Saved data entries:
★ ★ ★ ★ ★ ★ ★

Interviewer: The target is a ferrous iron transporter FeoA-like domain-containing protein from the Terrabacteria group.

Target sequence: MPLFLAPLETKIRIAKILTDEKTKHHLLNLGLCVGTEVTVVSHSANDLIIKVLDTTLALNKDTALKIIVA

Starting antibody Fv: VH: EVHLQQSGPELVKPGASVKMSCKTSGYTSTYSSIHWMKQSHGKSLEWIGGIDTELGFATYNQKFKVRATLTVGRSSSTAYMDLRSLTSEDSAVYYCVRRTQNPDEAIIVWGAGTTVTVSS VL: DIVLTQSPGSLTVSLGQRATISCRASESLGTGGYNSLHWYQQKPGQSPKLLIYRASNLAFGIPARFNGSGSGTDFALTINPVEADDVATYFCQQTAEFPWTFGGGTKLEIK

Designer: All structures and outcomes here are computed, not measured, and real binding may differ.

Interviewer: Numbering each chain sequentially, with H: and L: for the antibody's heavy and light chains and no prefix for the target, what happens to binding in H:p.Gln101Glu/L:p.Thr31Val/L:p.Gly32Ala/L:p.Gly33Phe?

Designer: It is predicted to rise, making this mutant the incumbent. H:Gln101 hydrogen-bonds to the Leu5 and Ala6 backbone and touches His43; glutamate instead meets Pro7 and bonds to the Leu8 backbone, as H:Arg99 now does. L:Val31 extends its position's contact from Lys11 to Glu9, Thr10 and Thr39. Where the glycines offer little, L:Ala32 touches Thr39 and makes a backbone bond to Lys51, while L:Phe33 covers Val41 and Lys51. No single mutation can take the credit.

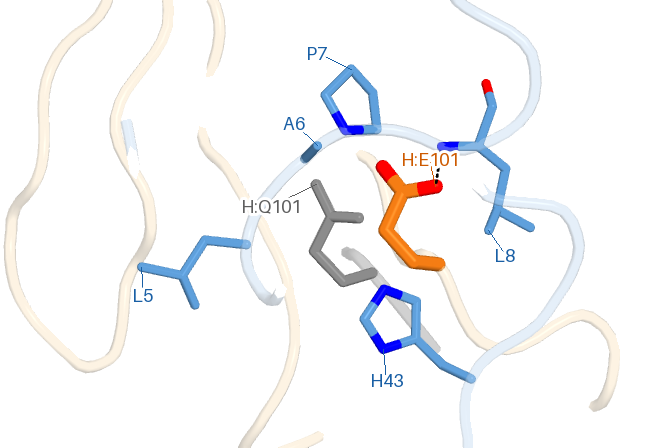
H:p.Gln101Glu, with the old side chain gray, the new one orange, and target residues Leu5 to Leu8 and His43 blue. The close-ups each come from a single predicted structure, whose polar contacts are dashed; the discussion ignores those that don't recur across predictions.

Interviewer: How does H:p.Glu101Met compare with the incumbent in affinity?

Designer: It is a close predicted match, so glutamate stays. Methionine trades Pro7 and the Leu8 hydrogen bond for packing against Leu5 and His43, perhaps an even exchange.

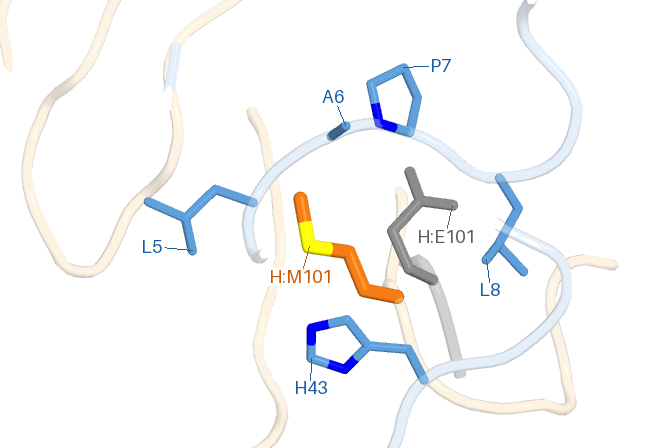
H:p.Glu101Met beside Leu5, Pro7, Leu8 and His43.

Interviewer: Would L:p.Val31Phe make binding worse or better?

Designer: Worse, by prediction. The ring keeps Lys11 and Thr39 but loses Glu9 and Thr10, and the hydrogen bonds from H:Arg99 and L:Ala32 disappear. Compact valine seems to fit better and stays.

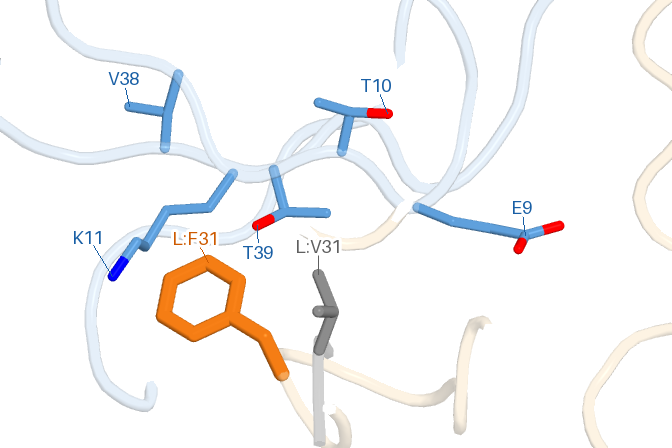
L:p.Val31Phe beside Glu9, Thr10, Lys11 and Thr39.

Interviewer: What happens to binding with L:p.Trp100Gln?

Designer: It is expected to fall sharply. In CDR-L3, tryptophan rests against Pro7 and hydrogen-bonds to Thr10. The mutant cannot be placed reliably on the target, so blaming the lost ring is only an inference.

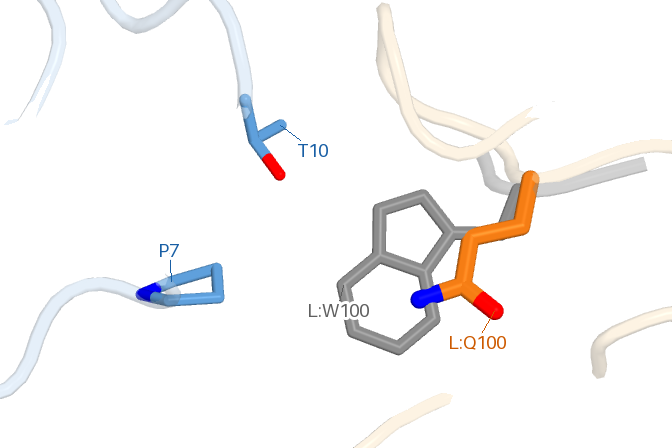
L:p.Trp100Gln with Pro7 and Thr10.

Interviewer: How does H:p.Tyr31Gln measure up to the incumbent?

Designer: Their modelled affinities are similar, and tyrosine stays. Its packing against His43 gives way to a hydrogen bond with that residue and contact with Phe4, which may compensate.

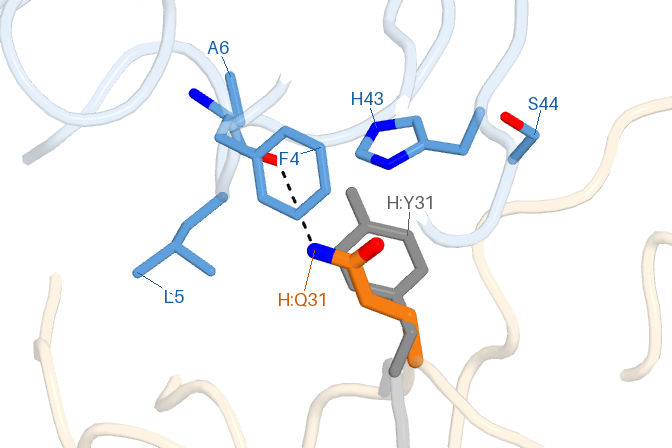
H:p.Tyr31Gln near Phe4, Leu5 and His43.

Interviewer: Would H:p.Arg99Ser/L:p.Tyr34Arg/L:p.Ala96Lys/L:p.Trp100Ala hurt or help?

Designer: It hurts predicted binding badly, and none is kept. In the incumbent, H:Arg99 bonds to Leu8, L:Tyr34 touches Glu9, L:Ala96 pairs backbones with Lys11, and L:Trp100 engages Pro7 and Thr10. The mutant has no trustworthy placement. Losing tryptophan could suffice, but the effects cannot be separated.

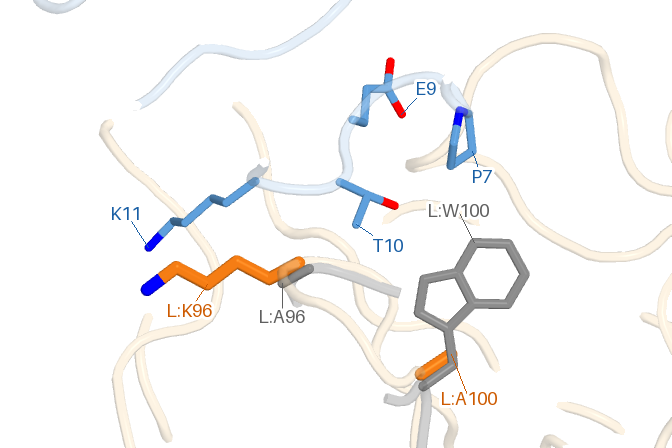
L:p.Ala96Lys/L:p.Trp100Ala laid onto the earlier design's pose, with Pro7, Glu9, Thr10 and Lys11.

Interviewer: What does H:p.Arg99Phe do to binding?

★ ★ ★ ★ ★ ★ ★

• **What is required**: Excluding the pictures, output every entry above without alteration.

• **Response**:
Interviewer: The target is a ferrous iron transporter FeoA-like domain-containing protein from the Terrabacteria group.

Target sequence: MPLFLAPLETKIRIAKILTDEKTKHHLLNLGLCVGTEVTVVSHSANDLIIKVLDTTLALNKDTALKIIVA

Starting antibody Fv: VH: EVHLQQSGPELVKPGASVKMSCKTSGYTSTYSSIHWMKQSHGKSLEWIGGIDTELGFATYNQKFKVRATLTVGRSSSTAYMDLRSLTSEDSAVYYCVRRTQNPDEAIIVWGAGTTVTVSS VL: DIVLTQSPGSLTVSLGQRATISCRASESLGTGGYNSLHWYQQKPGQSPKLLIYRASNLAFGIPARFNGSGSGTDFALTINPVEADDVATYFCQQTAEFPWTFGGGTKLEIK

Designer: All structures and outcomes here are computed, not measured, and real binding may differ.

Interviewer: Numbering each chain sequentially, with H: and L: for the antibody's heavy and light chains and no prefix for the target, what happens to binding in H:p.Gln101Glu/L:p.Thr31Val/L:p.Gly32Ala/L:p.Gly33Phe?

Designer: It is predicted to rise, making this mutant the incumbent. H:Gln101 hydrogen-bonds to the Leu5 and Ala6 backbone and touches His43; glutamate instead meets Pro7 and bonds to the Leu8 backbone, as H:Arg99 now does. L:Val31 extends its position's contact from Lys11 to Glu9, Thr10 and Thr39. Where the glycines offer little, L:Ala32 touches Thr39 and makes a backbone bond to Lys51, while L:Phe33 covers Val41 and Lys51. No single mutation can take the credit.

H:p.Gln101Glu, with the old side chain gray, the new one orange, and target residues Leu5 to Leu8 and His43 blue. The close-ups each come from a single predicted structure, whose polar contacts are dashed; the discussion ignores those that don't recur across predictions.

Interviewer: How does H:p.Glu101Met compare with the incumbent in affinity?

Designer: It is a close predicted match, so glutamate stays. Methionine trades Pro7 and the Leu8 hydrogen bond for packing against Leu5 and His43, perhaps an even exchange.

H:p.Glu101Met beside Leu5, Pro7, Leu8 and His43.

Interviewer: Would L:p.Val31Phe make binding worse or better?

Designer: Worse, by prediction. The ring keeps Lys11 and Thr39 but loses Glu9 and Thr10, and the hydrogen bonds from H:Arg99 and L:Ala32 disappear. Compact valine seems to fit better and stays.

L:p.Val31Phe beside Glu9, Thr10, Lys11 and Thr39.

Interviewer: What happens to binding with L:p.Trp100Gln?

Designer: It is expected to fall sharply. In CDR-L3, tryptophan rests against Pro7 and hydrogen-bonds to Thr10. The mutant cannot be placed reliably on the target, so blaming the lost ring is only an inference.

L:p.Trp100Gln with Pro7 and Thr10.

Interviewer: How does H:p.Tyr31Gln measure up to the incumbent?

Designer: Their modelled affinities are similar, and tyrosine stays. Its packing against His43 gives way to a hydrogen bond with that residue and contact with Phe4, which may compensate.

H:p.Tyr31Gln near Phe4, Leu5 and His43.

Interviewer: Would H:p.Arg99Ser/L:p.Tyr34Arg/L:p.Ala96Lys/L:p.Trp100Ala hurt or help?

Designer: It hurts predicted binding badly, and none is kept. In the incumbent, H:Arg99 bonds to Leu8, L:Tyr34 touches Glu9, L:Ala96 pairs backbones with Lys11, and L:Trp100 engages Pro7 and Thr10. The mutant has no trustworthy placement. Losing tryptophan could suffice, but the effects cannot be separated.

L:p.Ala96Lys/L:p.Trp100Ala laid onto the earlier design's pose, with Pro7, Glu9, Thr10 and Lys11.

Interviewer: What does H:p.Arg99Phe do to binding?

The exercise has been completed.